Ministry of Education
- Logo of the UAE Ministry of Education

Ministry overview
- Formed: 2 February 1972; 54 years ago
- Preceding agencies: Ministry of Education; Ministry of Higher Education and Scientific Research;
- Jurisdiction: Federal government of the United Arab Emirates
- Headquarters: Dubai, United Arab Emirates
- Annual budget: AED 9.8 billion (US$2.67 billion) (2023)
- Ministers responsible: Sarah bint Yousif Al Amiri, Minister of Education; Sara Musallam, Minister of State for Early Education;
- Child Ministry: Commission for Academic Accreditation;
- Website: moe.gov.ae

= Ministry of Education (United Arab Emirates) =

Government ministry of the United Arab Emirates

The Ministry of Education (MoE) (وزارة التربية والتعليم) is a federal government ministry in the United Arab Emirates that is responsible for regulating all forms of education in the country. Established by through the Federal Law No. (1) of 1972 issued by Sheikh Zayed, it has its main offices in Abu Dhabi, Dubai and Ajman.

Public education is fully funded by the government and is free to UAE citizens at all levels.

== COVID-19 Response ==
After all schools had to be closed as of March 2020 to control the spread of COVID-19, the UAE Ministry of Education turned to distance learning for all academic levels.

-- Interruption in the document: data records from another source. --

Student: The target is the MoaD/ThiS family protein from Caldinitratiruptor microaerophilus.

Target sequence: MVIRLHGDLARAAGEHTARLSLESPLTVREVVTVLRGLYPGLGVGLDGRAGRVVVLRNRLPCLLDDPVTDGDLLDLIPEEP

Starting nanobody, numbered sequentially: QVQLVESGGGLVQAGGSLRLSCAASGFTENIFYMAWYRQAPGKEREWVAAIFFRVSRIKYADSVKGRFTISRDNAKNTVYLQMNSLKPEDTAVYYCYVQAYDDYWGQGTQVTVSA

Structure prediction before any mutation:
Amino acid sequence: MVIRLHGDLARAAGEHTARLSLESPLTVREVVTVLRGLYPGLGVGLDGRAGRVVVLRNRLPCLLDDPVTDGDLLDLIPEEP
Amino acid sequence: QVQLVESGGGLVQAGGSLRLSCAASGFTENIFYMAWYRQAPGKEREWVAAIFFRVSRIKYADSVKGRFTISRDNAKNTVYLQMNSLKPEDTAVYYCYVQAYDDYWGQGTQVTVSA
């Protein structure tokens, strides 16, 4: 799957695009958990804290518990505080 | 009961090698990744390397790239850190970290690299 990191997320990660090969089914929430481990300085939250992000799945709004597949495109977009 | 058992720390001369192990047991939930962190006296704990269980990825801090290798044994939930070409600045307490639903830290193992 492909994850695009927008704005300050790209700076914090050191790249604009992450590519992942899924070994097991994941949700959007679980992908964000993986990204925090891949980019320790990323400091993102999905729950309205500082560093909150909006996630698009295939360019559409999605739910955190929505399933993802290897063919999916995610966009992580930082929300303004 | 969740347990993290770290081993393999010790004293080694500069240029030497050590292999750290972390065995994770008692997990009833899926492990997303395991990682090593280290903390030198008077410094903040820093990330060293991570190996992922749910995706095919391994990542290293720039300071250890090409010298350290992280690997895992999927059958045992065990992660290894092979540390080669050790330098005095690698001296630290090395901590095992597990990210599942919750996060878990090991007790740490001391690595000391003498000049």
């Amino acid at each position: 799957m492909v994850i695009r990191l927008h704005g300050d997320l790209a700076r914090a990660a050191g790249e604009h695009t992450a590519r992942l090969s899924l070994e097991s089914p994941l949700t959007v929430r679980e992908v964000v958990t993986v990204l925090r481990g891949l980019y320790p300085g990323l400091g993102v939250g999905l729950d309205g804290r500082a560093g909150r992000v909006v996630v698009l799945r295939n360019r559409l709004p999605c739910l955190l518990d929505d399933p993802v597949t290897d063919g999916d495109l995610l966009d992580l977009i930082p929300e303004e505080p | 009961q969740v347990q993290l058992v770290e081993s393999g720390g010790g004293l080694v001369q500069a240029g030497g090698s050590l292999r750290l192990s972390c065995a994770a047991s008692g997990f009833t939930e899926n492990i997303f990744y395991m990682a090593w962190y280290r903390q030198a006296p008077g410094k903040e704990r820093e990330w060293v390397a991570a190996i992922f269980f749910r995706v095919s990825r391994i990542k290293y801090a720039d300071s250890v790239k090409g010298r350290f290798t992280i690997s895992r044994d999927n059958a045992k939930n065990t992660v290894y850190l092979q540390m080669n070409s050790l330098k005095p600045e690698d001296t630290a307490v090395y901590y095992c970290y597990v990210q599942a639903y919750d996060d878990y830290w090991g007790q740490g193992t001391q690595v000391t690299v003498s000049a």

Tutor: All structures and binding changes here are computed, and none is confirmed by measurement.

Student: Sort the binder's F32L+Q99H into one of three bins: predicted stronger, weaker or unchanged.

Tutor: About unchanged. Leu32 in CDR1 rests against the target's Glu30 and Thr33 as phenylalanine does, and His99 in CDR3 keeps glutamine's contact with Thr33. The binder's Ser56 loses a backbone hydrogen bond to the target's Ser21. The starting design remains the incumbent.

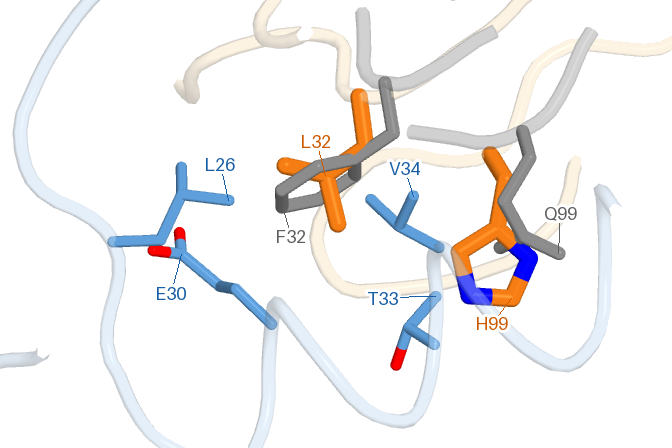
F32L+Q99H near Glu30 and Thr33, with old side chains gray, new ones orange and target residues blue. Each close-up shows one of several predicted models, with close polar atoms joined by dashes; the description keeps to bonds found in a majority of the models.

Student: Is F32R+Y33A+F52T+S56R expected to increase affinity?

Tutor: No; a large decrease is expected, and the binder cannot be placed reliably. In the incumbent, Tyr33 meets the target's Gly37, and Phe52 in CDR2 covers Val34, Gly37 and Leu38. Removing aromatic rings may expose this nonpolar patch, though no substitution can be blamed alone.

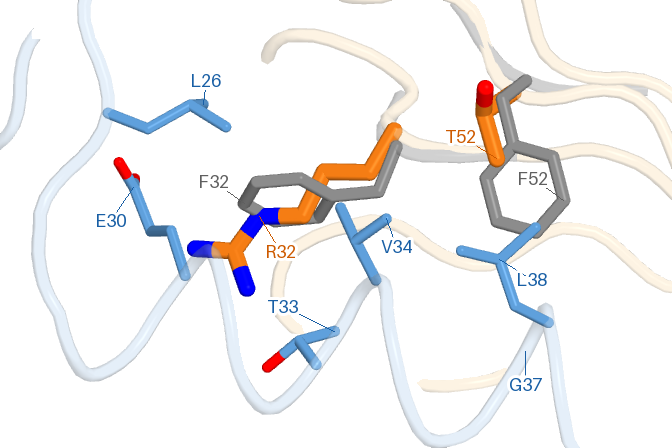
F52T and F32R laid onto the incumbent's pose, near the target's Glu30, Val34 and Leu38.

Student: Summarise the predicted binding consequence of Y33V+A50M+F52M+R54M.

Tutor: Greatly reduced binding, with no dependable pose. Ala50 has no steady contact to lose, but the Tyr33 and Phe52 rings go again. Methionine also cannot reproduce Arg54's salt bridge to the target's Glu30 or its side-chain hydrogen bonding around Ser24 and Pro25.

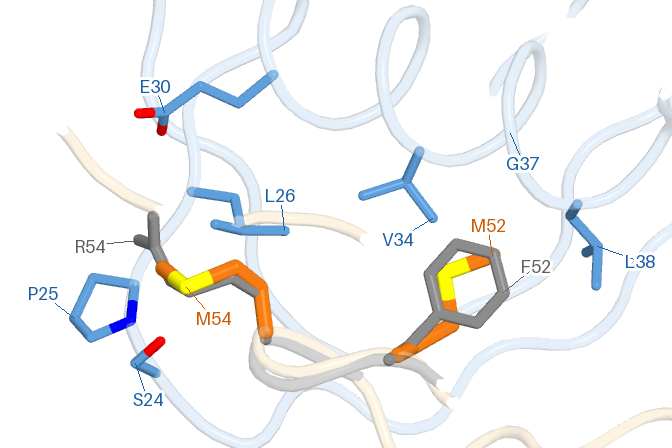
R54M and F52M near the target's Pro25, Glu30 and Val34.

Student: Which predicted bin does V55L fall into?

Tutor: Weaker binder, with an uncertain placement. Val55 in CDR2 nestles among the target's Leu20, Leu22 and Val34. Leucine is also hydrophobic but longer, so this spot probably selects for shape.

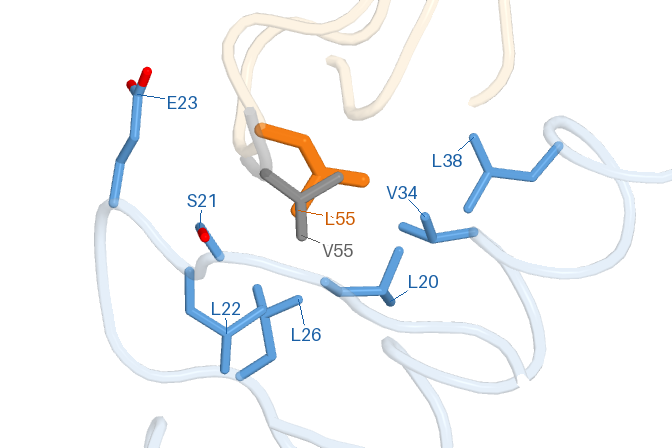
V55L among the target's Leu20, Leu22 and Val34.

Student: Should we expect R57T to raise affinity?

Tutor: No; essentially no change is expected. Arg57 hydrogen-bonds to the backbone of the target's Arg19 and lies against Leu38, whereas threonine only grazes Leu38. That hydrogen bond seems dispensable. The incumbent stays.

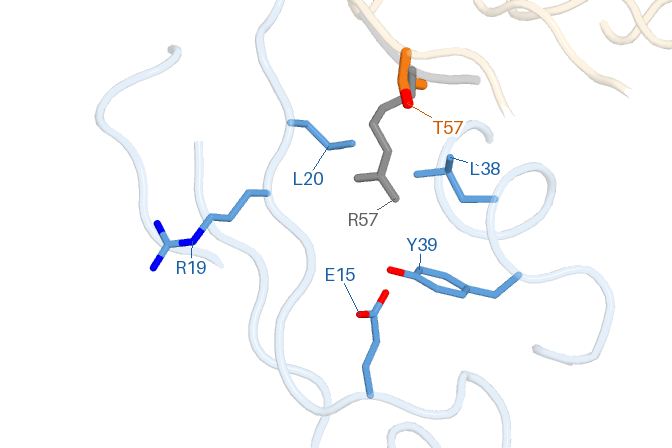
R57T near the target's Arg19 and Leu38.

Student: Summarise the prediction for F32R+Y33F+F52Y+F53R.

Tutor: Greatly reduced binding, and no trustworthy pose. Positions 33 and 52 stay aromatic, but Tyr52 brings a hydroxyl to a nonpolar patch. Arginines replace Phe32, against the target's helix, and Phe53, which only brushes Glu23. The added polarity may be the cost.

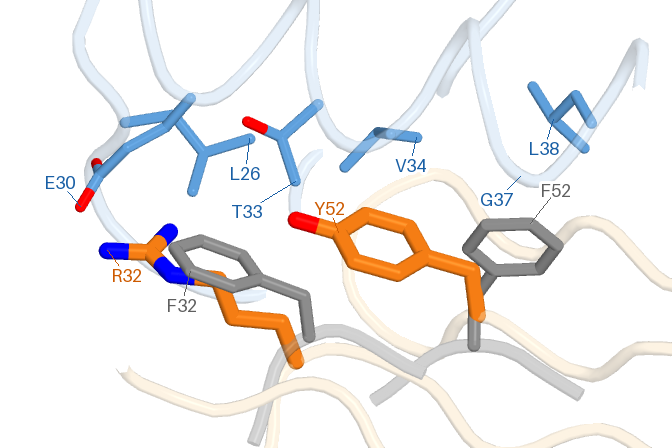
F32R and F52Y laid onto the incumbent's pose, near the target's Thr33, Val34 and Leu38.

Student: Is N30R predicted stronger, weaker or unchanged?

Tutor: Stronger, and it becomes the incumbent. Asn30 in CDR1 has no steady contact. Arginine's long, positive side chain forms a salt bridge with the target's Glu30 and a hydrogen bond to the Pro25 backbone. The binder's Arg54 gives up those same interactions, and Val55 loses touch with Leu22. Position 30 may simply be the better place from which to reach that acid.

The UAE Ministry of Education installed in March 2020 a FOR-A HVS-1200 video switcher at its headquarters in Ajman to drive a virtual studio system for distance learning programs, which has become essential due to the COVID-19 pandemic.

==Higher Education==
The Ministry of Education also oversees universities across the United Arab Emirates through accreditation and quality assurance, including institutions like Ajman University.